International Paper ready to improve offer for Smurfit Kappa

Irish Takeover Panel sets three-week deadline for binding bid for cardboard box maker

A Smurfit Kappa plant. International Paper said on Wednesday that it will not mount a hostile bid for Smurfit Kappa.

A Smurfit Kappa plant. International Paper said on Wednesday that it will not mount a hostile bid for Smurfit Kappa.

 

US paper group International Paper (IP) has signalled that it is ready to improve the terms and value of its proposal for Smurfit Kappa, after the Irish Takeover Panel gave it three weeks to announce whether it will make a binding bid for the Dublin-based cardboard box maker.

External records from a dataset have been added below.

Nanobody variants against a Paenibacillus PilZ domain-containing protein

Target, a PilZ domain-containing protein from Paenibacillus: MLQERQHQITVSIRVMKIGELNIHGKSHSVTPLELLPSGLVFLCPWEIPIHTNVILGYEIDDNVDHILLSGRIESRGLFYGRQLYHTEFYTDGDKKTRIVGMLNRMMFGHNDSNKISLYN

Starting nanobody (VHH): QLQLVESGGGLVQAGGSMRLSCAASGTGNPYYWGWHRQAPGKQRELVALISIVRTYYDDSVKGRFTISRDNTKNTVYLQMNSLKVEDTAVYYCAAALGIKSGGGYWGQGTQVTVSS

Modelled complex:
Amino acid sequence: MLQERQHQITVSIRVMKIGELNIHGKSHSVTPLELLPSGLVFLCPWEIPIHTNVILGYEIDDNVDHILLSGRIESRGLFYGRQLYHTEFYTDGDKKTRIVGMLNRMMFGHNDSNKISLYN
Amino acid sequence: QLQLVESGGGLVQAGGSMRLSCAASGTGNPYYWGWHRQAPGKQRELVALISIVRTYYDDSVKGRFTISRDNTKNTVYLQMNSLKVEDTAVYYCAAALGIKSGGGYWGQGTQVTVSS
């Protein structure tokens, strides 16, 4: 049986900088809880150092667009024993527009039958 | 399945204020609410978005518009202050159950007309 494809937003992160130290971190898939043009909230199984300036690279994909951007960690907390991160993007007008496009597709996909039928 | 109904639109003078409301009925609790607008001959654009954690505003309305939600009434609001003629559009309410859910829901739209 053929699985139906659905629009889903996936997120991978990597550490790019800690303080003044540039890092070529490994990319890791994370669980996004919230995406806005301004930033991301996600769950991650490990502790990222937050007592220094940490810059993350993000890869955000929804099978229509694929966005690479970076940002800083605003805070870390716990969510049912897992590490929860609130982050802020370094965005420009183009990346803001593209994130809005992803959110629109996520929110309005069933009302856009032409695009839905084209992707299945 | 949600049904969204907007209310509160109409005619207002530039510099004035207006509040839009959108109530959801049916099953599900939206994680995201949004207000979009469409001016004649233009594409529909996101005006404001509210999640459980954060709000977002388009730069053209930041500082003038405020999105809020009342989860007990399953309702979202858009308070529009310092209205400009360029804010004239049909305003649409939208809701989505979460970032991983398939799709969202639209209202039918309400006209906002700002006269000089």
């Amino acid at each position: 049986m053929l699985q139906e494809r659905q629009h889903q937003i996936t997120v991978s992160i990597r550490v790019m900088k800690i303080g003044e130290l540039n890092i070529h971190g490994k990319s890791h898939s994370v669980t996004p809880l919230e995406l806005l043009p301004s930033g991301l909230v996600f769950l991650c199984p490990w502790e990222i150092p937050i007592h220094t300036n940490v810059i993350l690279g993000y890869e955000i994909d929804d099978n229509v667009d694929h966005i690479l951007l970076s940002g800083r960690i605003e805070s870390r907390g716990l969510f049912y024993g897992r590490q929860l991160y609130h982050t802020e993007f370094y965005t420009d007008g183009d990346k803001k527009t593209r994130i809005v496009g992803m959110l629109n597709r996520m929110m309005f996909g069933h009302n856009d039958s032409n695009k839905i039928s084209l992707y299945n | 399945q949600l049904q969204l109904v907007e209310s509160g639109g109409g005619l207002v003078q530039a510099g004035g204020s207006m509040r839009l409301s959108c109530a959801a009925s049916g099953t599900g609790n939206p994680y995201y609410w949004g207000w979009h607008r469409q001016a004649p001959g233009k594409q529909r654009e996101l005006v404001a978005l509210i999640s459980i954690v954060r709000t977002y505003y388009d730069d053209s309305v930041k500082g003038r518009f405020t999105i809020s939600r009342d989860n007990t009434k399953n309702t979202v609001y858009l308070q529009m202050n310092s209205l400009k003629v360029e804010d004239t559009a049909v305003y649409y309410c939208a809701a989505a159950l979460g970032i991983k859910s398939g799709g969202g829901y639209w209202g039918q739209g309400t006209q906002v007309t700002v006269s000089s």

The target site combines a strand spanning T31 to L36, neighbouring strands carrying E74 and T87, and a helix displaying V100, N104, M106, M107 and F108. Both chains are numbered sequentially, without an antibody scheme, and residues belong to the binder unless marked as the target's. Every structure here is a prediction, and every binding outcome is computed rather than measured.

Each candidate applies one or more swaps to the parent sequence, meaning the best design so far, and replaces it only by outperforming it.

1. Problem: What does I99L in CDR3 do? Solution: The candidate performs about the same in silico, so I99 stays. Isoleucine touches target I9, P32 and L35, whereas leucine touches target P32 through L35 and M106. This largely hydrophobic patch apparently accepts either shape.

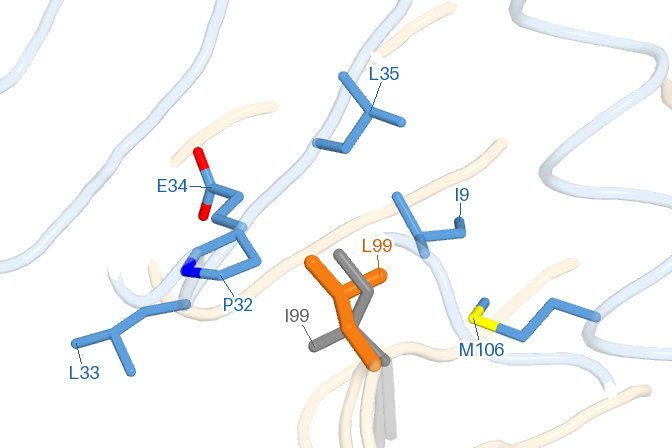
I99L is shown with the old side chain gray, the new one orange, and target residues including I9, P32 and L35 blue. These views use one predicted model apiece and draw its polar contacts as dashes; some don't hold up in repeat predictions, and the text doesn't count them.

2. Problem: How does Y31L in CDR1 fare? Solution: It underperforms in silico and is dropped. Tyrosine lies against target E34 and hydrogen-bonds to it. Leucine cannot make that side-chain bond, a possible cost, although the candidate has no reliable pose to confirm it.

The Takeover Panel has given IP until 7am on June 6th to make an announcement, or face the prospect of a 12-month ban from making another approach.

IP said on Wednesday that it would be willing to provide Smurfit Kappa shareholders a “mix and match” facility, allowing them a greater or lesser proportion of cash or IP shares that were offered in its most recent proposal, tabled in March. Smurfit Kappa’s board unanimously rejected that offer of €25.25 in cash and 0.3 new IP shares.

Synergies

In addition, IP said that it believes that both companies should meet to discuss potential synergies of a combined group to “gain a better understanding of each company’s current outlook, in order to explore a path forward to a recommended transaction”. Market sources have read this as a clear signal that IP sees upside potential to its current $450 million (€380 million) synergies estimates, which could pave the way for a higher offer.

IP has also confirmed that it would seek a secondary listing for its stock on the London Stock Exchange, which would be preferable to many European-based shareholders in Smurfit Kappa to the company’s existing New York quotation.

The Memphis-based company added on Wednesday that it will not mount a hostile bid for Smurfit Kappa.

Speaking separately at a conference on Wednesday, IP chief financial officer Glenn Landau said: “After multiple attempts by IP to discuss value, we today have had no engagement from Smurfit Kappa . . . Quite frankly, we do not understand why Smurfit Kappa’s board of directors is depriving their shareholders of the opportunity to merely explore this combination.”

Smurfit Kappa reiterated that its board “continues to believe that the best interests of the group’s stakeholders are served by pursuing its future as an independent company”.